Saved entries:
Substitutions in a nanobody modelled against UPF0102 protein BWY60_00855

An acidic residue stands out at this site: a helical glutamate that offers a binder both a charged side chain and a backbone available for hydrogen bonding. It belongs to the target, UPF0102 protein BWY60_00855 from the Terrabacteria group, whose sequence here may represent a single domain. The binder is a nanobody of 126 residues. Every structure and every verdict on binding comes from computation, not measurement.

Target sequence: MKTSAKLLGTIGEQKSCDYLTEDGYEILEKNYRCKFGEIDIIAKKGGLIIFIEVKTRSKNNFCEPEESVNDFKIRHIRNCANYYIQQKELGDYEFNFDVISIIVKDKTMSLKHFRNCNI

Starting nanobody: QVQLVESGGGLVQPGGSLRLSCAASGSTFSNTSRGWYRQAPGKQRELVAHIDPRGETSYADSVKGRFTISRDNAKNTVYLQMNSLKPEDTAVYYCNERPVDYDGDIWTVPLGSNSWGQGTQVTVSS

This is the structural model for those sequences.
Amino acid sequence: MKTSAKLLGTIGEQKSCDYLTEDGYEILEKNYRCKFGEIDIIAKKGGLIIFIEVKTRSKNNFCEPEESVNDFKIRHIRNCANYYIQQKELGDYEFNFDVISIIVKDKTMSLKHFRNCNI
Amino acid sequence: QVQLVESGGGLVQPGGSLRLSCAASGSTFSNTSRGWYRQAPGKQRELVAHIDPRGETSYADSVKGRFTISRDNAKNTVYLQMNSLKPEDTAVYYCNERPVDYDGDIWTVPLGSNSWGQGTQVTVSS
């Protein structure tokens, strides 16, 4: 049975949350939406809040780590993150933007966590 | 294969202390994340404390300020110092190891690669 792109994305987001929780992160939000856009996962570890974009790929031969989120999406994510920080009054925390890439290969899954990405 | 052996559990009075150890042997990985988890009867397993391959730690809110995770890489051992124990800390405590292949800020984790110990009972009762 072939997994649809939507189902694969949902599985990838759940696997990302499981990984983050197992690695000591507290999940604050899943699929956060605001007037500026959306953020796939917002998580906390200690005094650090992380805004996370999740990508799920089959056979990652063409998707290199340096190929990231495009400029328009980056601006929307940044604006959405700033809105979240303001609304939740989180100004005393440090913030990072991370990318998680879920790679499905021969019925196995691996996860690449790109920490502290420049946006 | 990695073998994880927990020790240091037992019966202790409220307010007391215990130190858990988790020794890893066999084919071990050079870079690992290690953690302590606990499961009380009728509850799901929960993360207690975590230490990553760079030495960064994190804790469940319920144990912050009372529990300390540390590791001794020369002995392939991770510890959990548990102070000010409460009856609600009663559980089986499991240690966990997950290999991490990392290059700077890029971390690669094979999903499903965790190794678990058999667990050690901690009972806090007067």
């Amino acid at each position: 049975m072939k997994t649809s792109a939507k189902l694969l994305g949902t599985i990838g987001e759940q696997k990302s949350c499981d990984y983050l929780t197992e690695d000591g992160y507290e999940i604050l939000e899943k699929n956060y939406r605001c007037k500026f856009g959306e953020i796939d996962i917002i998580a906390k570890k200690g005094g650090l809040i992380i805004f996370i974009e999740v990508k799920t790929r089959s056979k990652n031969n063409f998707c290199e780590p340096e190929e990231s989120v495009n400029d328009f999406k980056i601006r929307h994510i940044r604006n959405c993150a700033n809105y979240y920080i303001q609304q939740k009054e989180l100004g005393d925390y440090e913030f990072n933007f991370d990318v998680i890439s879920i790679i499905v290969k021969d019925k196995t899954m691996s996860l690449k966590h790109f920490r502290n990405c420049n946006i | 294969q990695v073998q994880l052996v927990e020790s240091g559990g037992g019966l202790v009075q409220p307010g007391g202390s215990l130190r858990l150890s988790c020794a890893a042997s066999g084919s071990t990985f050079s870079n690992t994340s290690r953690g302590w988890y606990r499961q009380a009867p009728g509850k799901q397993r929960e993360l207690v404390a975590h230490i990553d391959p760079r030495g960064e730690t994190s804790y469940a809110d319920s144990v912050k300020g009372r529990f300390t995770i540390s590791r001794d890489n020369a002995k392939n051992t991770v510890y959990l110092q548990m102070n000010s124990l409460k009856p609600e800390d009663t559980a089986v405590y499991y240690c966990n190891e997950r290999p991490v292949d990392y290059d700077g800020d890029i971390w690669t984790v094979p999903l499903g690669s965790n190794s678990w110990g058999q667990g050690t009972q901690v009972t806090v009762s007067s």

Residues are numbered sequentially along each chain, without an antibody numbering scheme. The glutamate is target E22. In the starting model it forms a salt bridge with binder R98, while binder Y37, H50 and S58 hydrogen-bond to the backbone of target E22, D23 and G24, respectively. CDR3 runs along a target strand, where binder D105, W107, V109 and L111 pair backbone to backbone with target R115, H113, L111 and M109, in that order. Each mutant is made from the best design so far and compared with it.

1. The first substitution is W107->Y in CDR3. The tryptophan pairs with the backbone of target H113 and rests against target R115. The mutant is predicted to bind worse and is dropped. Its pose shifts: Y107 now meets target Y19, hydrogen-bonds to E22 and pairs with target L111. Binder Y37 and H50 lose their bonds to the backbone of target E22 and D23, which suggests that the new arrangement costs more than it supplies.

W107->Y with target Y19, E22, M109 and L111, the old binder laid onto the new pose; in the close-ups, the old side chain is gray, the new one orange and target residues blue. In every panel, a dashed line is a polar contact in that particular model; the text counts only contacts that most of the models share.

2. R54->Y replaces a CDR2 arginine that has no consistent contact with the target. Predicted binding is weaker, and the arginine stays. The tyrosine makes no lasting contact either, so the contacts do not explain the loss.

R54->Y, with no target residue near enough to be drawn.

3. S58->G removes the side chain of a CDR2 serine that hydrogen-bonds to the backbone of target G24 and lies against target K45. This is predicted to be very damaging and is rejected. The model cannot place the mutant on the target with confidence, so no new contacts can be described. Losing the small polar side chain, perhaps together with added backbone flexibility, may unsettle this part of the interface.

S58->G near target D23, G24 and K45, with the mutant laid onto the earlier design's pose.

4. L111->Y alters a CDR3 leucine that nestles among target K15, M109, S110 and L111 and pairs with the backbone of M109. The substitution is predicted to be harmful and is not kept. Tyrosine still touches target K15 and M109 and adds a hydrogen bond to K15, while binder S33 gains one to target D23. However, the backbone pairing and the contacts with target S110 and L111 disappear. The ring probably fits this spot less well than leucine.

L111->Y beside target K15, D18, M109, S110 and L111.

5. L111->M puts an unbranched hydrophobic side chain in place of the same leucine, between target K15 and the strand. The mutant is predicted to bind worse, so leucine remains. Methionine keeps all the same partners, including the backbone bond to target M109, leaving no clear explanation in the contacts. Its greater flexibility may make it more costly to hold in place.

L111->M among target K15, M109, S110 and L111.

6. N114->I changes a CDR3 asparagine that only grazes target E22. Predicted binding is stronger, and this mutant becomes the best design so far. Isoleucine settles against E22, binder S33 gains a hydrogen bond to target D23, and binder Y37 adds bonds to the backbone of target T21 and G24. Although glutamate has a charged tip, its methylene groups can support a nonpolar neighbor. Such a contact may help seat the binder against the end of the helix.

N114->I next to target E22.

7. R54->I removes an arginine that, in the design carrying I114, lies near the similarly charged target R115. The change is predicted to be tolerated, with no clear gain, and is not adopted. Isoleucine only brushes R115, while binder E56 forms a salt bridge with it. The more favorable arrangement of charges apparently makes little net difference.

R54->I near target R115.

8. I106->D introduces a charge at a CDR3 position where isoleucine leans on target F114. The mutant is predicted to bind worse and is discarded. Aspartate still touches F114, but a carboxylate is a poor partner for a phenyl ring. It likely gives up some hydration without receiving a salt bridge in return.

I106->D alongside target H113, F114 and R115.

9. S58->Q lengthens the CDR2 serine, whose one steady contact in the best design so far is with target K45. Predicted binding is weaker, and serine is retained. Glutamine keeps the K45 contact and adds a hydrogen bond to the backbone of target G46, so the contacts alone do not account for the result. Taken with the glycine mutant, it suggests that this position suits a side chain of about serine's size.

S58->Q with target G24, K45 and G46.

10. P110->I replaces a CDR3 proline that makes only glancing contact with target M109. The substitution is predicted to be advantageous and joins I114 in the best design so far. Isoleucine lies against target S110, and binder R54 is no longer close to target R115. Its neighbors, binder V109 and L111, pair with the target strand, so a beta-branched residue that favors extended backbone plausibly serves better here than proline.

Exercise:
In the entries above, some lines may contain the string "QVQLVESGGGLVQPGGSLRLSCAASGSTFSNTSRGWYRQAPGKQRELVAHIDPRGETSYADSVKGRFTISRDNAKNTVYLQMNSLKPEDTAVYYCNERPVDYDGDIWTVPLGSNSWGQGTQVTVSS"; report how many, without additional comment.

Your response:
2